◆ Data supplied
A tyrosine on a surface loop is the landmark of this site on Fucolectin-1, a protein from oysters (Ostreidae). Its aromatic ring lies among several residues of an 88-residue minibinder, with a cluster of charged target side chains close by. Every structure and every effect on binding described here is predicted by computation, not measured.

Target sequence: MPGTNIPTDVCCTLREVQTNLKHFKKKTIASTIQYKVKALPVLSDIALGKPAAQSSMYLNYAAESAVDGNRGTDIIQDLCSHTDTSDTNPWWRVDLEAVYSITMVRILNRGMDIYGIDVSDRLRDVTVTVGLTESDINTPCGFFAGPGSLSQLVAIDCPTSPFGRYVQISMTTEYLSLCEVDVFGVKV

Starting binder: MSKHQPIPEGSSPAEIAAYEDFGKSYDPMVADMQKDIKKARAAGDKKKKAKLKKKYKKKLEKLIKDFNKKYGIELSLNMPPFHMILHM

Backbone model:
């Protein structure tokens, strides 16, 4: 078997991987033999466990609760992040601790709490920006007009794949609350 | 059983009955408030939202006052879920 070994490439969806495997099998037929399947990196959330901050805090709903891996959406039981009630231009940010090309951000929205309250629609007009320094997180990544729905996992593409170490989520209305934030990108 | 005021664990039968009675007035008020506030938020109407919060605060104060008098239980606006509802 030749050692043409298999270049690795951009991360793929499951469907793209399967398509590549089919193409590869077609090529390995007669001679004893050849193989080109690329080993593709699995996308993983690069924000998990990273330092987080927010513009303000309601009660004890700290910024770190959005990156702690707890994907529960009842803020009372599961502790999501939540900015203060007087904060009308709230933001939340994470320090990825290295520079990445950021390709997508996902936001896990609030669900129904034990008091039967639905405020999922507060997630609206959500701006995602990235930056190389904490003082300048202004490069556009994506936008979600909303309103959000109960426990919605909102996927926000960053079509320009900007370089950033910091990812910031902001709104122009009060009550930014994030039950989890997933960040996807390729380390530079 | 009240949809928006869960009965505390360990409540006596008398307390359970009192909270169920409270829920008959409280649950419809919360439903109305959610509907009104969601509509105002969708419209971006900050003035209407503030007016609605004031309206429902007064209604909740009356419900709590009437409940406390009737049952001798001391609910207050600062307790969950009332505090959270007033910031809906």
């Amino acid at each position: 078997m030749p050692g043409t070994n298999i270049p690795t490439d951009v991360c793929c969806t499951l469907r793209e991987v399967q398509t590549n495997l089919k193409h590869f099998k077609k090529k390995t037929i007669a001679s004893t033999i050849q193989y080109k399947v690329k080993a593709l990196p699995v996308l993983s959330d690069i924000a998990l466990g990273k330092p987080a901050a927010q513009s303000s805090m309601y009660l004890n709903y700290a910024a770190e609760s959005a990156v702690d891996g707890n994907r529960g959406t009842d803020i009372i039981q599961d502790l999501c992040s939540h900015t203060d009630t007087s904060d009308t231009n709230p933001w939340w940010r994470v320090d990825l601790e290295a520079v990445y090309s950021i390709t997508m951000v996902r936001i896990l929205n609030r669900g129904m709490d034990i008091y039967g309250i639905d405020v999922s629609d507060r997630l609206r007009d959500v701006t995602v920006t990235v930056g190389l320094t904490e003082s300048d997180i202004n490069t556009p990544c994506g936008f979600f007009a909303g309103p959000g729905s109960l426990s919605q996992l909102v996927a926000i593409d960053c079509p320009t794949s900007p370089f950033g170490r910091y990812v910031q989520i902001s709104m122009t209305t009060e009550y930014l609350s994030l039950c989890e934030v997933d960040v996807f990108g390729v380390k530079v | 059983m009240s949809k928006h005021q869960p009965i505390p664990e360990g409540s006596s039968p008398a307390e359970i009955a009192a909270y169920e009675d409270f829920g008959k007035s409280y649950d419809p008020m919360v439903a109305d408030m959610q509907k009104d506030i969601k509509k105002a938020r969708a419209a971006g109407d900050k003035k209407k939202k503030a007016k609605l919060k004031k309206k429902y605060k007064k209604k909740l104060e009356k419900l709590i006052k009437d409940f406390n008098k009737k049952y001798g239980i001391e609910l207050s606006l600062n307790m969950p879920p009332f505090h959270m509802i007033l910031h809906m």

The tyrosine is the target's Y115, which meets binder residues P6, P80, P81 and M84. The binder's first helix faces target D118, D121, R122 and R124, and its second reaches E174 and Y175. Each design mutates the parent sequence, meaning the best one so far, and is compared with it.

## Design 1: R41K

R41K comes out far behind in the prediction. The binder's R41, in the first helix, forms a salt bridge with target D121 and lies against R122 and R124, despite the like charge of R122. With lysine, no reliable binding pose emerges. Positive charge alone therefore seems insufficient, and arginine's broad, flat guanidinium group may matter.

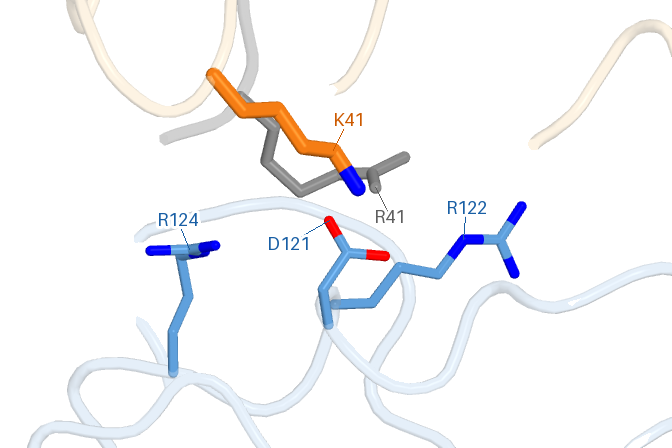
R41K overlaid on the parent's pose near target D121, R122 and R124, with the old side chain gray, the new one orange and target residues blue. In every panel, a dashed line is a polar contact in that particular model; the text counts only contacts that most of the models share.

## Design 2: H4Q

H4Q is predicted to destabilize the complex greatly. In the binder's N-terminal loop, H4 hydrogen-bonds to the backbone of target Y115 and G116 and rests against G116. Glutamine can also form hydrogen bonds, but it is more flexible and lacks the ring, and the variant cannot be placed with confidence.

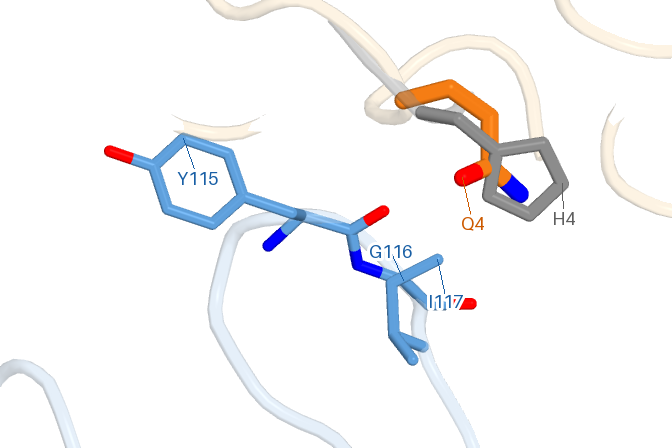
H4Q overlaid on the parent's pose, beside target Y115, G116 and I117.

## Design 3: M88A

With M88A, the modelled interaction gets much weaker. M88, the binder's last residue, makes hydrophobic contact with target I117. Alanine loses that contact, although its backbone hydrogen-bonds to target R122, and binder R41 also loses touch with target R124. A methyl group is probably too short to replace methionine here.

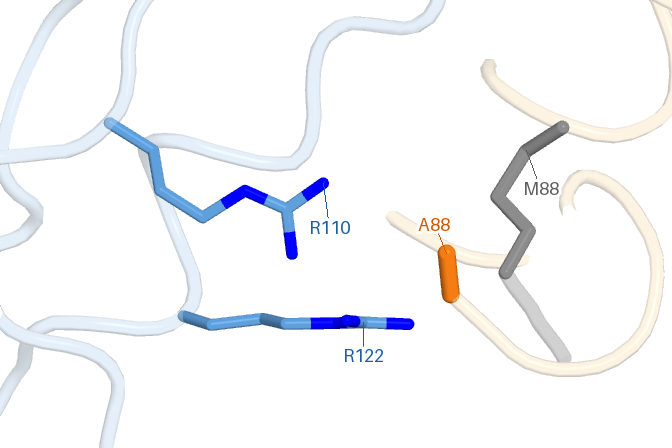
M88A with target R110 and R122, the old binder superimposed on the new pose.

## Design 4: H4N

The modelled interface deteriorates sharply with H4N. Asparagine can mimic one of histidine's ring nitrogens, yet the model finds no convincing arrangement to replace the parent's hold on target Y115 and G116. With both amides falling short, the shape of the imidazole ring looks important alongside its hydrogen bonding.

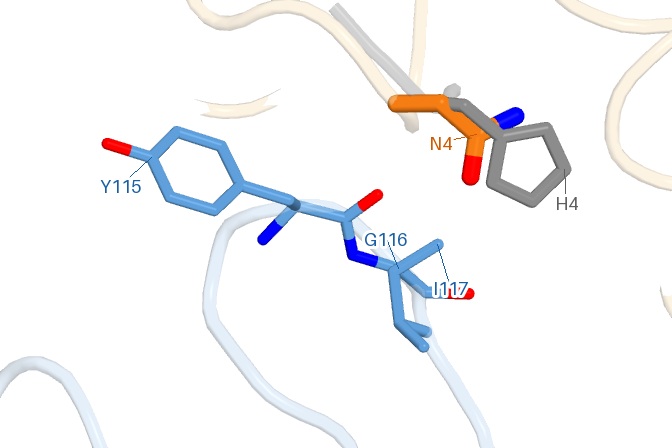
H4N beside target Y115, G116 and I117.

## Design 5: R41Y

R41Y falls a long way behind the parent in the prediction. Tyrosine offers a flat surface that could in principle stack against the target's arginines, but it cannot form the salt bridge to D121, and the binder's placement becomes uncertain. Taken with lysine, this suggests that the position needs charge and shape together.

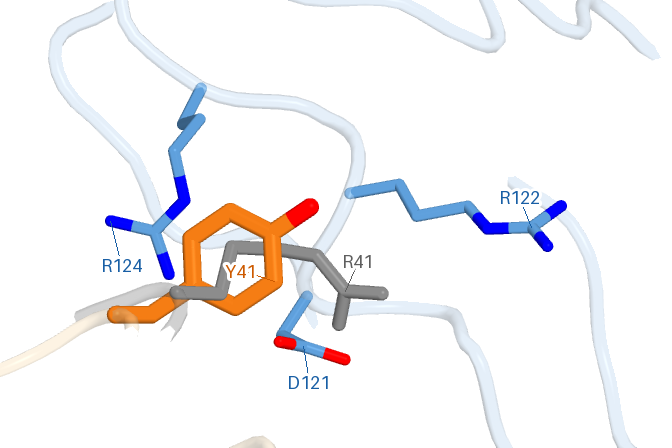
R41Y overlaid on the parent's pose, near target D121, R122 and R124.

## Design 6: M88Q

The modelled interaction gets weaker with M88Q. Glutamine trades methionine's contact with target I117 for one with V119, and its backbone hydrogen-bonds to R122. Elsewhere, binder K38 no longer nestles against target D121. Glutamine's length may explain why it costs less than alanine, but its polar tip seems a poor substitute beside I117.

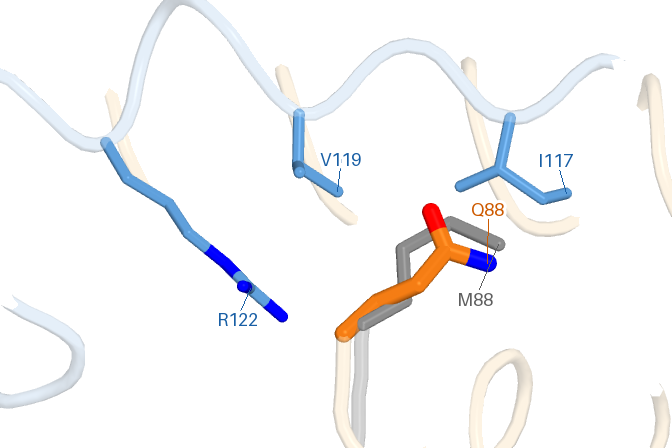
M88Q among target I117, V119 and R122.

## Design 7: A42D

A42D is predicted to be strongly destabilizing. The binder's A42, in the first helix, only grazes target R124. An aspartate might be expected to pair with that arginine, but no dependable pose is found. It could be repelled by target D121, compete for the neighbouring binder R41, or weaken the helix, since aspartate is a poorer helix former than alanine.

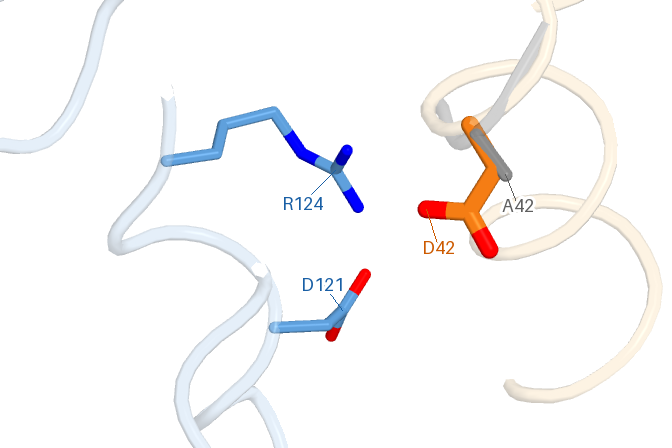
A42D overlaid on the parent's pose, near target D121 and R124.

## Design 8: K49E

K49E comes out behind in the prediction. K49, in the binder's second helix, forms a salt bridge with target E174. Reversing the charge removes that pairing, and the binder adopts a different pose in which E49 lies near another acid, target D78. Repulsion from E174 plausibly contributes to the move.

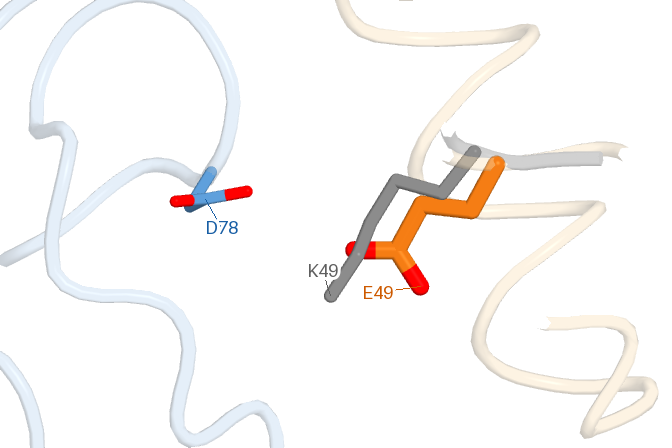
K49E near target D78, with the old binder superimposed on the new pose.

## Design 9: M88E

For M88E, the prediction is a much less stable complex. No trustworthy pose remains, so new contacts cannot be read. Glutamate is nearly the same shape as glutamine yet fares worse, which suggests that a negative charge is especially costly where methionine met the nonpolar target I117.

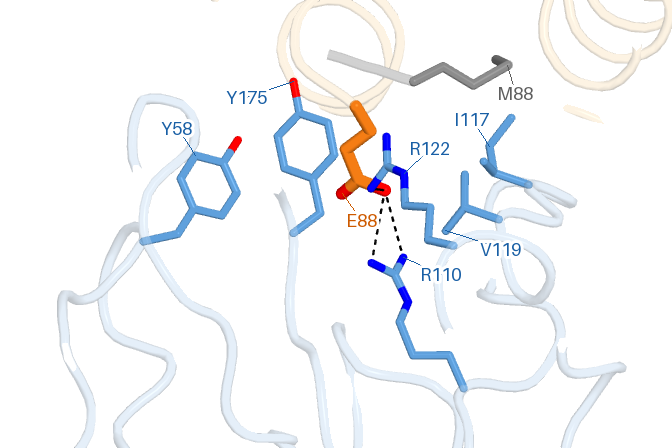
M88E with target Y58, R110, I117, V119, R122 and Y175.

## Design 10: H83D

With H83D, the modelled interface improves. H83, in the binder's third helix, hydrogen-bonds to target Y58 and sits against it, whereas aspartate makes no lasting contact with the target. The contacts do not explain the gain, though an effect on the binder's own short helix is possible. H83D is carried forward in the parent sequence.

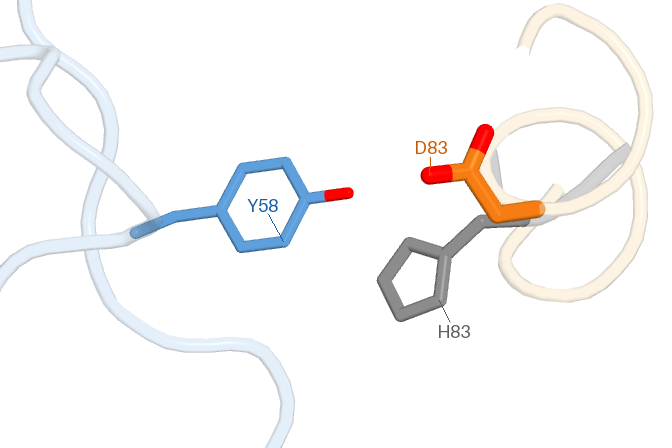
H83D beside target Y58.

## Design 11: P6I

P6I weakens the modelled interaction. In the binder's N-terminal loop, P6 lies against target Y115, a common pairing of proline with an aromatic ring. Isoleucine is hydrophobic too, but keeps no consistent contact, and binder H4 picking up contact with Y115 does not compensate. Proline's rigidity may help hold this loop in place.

◆ Problem to solve
The stretch to restate runs from the line above containing "H4Q overlaid on" through the line containing "The modelled interface deteriorates". Copy it word for word, ends included, without pictures.

◆ Result of the exercise
H4Q overlaid on the parent's pose, beside target Y115, G116 and I117.

## Design 3: M88A

With M88A, the modelled interaction gets much weaker. M88, the binder's last residue, makes hydrophobic contact with target I117. Alanine loses that contact, although its backbone hydrogen-bonds to target R122, and binder R41 also loses touch with target R124. A methyl group is probably too short to replace methionine here.

M88A with target R110 and R122, the old binder superimposed on the new pose.

## Design 4: H4N

The modelled interface deteriorates sharply with H4N. Asparagine can mimic one of histidine's ring nitrogens, yet the model finds no convincing arrangement to replace the parent's hold on target Y115 and G116. With both amides falling short, the shape of the imidazole ring looks important alongside its hydrogen bonding.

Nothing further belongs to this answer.